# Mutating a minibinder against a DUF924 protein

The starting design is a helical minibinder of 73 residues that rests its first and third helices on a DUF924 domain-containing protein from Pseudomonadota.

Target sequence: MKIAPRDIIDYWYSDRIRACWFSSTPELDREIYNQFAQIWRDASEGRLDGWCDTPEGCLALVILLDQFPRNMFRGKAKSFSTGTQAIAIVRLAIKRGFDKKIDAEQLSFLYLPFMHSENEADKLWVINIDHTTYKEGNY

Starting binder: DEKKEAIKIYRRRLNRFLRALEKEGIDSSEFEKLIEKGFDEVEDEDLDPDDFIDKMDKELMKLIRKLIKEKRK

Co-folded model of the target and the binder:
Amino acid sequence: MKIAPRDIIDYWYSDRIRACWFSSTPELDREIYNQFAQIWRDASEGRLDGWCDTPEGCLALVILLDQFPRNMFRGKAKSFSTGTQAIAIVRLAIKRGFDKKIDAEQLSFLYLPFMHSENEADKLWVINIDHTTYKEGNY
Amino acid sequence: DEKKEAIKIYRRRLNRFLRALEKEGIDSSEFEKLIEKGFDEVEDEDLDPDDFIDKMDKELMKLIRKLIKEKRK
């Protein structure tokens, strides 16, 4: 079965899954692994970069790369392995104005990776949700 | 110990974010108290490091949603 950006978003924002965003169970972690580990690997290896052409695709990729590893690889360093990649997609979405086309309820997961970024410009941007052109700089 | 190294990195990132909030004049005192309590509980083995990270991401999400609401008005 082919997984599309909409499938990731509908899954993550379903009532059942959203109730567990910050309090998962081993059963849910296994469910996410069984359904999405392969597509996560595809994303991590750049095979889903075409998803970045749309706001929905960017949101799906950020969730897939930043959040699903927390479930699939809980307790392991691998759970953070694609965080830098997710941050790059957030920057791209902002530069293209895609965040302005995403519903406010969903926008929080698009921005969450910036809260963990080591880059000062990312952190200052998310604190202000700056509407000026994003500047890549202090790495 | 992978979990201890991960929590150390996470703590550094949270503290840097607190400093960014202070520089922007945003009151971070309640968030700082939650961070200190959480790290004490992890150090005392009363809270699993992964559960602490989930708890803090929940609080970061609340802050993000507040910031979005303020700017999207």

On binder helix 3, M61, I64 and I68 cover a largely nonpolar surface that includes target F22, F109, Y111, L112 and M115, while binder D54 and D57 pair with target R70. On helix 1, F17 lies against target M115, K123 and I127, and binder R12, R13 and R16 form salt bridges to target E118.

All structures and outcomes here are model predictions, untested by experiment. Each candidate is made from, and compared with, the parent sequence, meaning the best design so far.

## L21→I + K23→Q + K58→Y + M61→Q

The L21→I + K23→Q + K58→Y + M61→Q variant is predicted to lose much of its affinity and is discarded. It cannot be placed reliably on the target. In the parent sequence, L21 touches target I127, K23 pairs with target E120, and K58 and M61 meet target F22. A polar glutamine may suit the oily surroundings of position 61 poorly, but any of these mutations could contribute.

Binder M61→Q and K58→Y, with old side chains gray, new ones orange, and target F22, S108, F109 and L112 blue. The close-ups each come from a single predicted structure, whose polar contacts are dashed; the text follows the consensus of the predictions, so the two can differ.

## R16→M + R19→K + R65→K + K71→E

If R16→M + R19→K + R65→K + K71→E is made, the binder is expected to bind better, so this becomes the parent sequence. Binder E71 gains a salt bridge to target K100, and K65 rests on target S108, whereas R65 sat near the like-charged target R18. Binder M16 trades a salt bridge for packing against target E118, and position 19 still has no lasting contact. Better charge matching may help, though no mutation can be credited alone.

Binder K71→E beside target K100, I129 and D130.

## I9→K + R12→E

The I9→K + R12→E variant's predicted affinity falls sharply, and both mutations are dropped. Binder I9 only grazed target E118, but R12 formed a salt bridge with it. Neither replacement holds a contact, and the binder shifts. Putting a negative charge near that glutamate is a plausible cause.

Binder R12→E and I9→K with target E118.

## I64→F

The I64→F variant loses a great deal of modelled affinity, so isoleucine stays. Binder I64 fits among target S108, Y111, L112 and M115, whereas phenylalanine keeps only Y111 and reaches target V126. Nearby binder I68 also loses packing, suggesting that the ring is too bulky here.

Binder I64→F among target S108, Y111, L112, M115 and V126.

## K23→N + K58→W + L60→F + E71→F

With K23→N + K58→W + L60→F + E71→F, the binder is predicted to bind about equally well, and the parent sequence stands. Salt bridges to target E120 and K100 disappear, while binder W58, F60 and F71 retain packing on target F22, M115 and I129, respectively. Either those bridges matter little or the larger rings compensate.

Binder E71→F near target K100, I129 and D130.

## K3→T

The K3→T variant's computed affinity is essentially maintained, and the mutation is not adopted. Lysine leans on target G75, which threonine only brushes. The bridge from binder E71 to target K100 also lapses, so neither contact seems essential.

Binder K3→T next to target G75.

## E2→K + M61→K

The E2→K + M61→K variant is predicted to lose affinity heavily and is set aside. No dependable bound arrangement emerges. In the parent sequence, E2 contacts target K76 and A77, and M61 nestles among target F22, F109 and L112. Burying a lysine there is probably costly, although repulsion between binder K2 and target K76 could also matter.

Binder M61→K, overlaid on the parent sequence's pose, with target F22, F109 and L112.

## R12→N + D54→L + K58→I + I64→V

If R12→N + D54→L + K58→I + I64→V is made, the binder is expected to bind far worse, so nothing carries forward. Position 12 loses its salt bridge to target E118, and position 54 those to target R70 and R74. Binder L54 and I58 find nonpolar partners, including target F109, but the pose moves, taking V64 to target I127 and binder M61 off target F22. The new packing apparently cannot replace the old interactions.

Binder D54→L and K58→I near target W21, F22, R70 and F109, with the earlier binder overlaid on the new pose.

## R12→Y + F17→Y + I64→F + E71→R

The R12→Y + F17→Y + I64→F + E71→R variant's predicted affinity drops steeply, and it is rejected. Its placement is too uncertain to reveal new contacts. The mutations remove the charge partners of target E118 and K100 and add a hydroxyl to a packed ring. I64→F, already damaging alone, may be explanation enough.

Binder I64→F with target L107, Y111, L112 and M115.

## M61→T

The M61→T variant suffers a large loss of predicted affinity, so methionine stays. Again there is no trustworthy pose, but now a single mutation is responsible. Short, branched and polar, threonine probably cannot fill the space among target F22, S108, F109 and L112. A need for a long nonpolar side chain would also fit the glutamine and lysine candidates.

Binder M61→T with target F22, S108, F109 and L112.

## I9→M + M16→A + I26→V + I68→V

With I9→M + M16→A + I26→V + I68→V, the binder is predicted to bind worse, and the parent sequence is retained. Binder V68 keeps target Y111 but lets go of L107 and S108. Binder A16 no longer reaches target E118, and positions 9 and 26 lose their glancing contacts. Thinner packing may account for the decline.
-------
# [Your instructions]
Precisely the lines between those holding "If R12→N + D54→L" and "## I9→M + M16→A + I26→V + I68→V", inclusive, are to be reproduced from the listing above, with nothing added.

# [Exercise response]
If R12→N + D54→L + K58→I + I64→V is made, the binder is expected to bind far worse, so nothing carries forward. Position 12 loses its salt bridge to target E118, and position 54 those to target R70 and R74. Binder L54 and I58 find nonpolar partners, including target F109, but the pose moves, taking V64 to target I127 and binder M61 off target F22. The new packing apparently cannot replace the old interactions.

Binder D54→L and K58→I near target W21, F22, R70 and F109, with the earlier binder overlaid on the new pose.

## R12→Y + F17→Y + I64→F + E71→R

The R12→Y + F17→Y + I64→F + E71→R variant's predicted affinity drops steeply, and it is rejected. Its placement is too uncertain to reveal new contacts. The mutations remove the charge partners of target E118 and K100 and add a hydroxyl to a packed ring. I64→F, already damaging alone, may be explanation enough.

Binder I64→F with target L107, Y111, L112 and M115.

## M61→T

The M61→T variant suffers a large loss of predicted affinity, so methionine stays. Again there is no trustworthy pose, but now a single mutation is responsible. Short, branched and polar, threonine probably cannot fill the space among target F22, S108, F109 and L112. A need for a long nonpolar side chain would also fit the glutamine and lysine candidates.

Binder M61→T with target F22, S108, F109 and L112.

## I9→M + M16→A + I26→V + I68→V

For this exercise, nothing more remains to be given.